* **DIRECTIONS**
If a line of the records contains the word "possible", list it.

Dataset excerpts
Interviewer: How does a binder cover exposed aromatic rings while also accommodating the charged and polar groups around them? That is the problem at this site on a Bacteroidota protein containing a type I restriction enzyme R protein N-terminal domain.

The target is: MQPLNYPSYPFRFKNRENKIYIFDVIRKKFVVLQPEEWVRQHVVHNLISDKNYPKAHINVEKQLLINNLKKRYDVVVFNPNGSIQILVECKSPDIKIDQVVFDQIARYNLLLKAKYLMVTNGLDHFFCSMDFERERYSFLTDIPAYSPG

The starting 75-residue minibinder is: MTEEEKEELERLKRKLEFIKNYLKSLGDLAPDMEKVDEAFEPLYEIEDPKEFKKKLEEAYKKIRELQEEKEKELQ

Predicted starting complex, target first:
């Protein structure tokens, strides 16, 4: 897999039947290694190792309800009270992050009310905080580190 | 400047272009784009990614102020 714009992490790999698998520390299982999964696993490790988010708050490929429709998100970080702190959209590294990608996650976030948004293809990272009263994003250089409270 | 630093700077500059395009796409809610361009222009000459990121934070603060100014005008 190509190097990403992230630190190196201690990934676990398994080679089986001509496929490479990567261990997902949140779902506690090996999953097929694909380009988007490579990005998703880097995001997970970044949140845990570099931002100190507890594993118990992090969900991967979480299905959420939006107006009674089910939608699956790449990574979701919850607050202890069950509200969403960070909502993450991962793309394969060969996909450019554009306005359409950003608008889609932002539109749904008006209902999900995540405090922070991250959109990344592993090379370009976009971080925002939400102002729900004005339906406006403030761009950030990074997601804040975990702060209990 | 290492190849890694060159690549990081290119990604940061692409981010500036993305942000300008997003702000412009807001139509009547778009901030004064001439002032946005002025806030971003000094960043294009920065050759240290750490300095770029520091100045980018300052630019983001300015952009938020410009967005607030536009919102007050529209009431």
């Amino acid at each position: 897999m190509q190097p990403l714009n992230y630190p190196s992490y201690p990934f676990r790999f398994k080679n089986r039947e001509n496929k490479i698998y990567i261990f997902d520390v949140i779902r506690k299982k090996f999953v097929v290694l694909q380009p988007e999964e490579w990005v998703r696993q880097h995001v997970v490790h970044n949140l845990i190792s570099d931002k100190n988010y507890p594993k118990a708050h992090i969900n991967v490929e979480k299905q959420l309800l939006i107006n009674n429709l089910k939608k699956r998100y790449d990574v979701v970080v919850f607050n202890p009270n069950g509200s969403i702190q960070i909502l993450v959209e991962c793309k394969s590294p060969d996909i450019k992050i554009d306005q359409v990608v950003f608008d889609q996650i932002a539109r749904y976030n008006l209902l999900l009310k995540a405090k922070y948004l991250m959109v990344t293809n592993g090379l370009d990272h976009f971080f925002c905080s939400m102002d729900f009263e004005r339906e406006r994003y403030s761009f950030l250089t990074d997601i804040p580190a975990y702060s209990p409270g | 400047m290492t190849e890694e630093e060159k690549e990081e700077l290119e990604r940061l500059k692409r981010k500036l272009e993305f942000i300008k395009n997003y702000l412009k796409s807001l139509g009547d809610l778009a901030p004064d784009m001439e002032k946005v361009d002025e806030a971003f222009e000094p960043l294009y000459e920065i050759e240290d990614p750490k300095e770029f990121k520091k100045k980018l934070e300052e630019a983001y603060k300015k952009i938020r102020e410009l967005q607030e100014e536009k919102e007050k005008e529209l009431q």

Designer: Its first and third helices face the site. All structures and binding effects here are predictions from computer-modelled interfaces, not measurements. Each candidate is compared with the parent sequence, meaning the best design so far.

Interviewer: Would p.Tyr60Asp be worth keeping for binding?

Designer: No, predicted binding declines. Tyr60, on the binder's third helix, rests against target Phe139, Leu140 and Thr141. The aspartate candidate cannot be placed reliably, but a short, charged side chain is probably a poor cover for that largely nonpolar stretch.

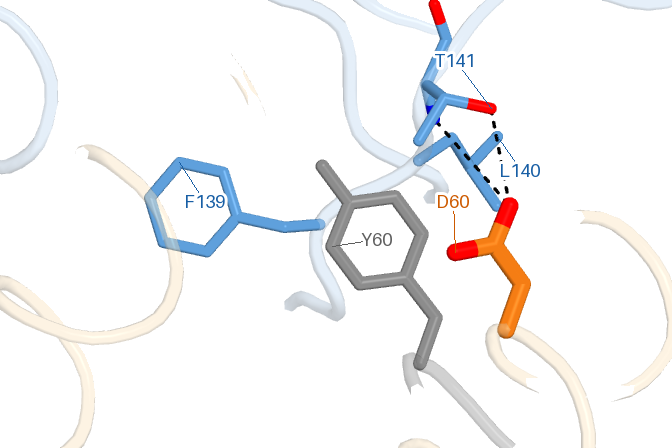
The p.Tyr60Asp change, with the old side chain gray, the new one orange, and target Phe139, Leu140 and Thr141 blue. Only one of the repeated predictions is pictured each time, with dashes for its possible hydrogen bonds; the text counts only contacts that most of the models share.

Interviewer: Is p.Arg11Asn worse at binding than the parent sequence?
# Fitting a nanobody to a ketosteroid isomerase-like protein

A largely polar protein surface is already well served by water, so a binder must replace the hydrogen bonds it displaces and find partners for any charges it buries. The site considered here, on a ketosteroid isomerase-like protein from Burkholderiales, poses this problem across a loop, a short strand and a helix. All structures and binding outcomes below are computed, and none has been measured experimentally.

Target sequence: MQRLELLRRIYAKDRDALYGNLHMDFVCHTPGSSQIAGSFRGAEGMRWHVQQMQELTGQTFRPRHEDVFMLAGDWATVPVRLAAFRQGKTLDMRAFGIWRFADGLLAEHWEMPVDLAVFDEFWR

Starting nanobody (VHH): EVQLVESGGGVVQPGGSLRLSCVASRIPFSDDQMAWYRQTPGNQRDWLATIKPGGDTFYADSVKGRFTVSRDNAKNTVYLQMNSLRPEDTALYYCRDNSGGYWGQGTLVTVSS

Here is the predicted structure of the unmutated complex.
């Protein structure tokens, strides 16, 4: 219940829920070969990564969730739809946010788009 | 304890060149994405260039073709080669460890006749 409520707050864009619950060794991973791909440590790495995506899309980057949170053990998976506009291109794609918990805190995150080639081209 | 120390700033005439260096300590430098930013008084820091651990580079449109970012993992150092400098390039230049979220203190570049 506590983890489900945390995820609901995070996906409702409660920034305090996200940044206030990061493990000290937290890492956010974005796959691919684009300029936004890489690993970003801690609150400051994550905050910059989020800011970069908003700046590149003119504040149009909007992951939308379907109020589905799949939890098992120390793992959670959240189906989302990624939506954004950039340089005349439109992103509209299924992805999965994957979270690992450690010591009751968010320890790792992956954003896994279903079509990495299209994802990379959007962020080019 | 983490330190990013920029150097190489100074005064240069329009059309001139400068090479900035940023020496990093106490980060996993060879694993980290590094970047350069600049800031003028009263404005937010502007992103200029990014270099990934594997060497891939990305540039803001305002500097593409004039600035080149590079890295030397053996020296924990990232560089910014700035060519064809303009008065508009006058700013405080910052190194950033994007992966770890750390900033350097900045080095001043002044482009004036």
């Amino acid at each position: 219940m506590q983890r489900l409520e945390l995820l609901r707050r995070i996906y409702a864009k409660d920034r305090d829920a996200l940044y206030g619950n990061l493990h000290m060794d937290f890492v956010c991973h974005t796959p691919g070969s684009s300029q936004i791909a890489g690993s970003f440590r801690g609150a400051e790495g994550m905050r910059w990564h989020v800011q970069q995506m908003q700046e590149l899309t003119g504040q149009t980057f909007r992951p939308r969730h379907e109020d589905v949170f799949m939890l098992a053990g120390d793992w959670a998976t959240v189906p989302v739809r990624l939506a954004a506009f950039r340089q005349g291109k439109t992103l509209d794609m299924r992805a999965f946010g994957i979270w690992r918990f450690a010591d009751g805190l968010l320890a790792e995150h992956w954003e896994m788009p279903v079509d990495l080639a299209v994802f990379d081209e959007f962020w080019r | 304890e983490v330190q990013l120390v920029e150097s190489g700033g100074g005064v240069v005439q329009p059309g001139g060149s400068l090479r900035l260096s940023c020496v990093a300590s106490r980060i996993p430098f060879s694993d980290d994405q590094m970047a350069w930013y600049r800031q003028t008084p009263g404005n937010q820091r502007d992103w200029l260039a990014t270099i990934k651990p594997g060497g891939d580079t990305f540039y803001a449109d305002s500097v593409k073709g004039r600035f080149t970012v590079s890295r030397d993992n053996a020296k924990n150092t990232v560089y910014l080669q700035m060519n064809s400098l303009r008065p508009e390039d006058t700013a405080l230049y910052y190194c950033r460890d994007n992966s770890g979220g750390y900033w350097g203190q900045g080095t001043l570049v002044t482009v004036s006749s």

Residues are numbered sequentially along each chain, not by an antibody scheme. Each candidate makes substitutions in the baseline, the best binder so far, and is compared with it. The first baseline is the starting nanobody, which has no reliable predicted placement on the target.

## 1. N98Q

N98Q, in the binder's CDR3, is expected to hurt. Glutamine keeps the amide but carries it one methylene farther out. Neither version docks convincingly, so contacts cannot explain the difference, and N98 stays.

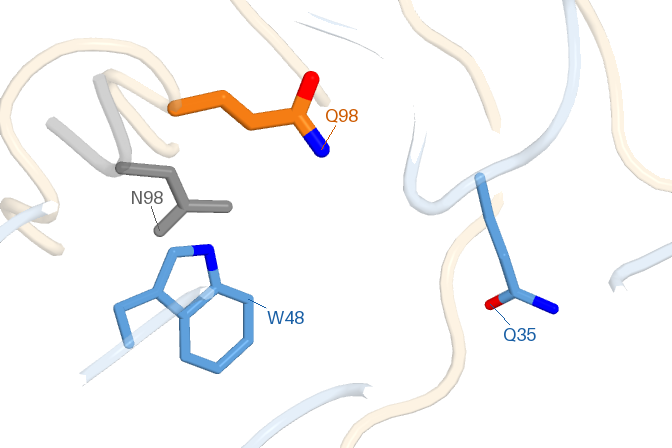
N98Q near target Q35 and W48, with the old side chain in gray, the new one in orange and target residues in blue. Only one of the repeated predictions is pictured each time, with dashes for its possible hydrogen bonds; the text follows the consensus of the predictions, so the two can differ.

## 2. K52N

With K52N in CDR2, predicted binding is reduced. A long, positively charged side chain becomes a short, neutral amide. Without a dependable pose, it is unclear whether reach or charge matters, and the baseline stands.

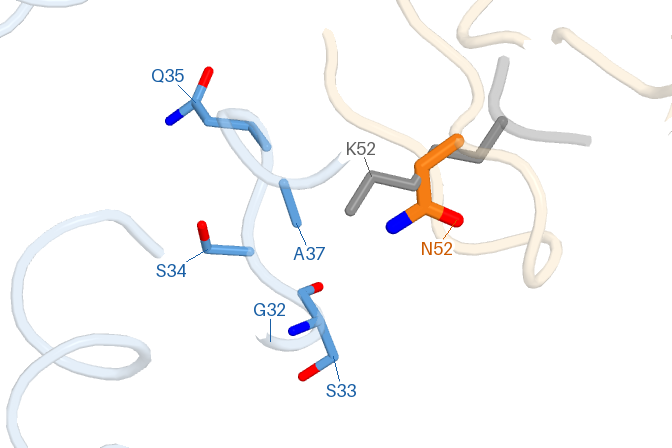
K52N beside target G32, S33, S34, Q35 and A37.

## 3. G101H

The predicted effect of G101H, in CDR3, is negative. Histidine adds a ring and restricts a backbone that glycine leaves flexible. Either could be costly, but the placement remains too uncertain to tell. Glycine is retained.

* **WRITTEN SOLUTION**
The p.Tyr60Asp change, with the old side chain gray, the new one orange, and target Phe139, Leu140 and Thr141 blue. Only one of the repeated predictions is pictured each time, with dashes for its possible hydrogen bonds; the text counts only contacts that most of the models share.
N98Q near target Q35 and W48, with the old side chain in gray, the new one in orange and target residues in blue. Only one of the repeated predictions is pictured each time, with dashes for its possible hydrogen bonds; the text follows the consensus of the predictions, so the two can differ.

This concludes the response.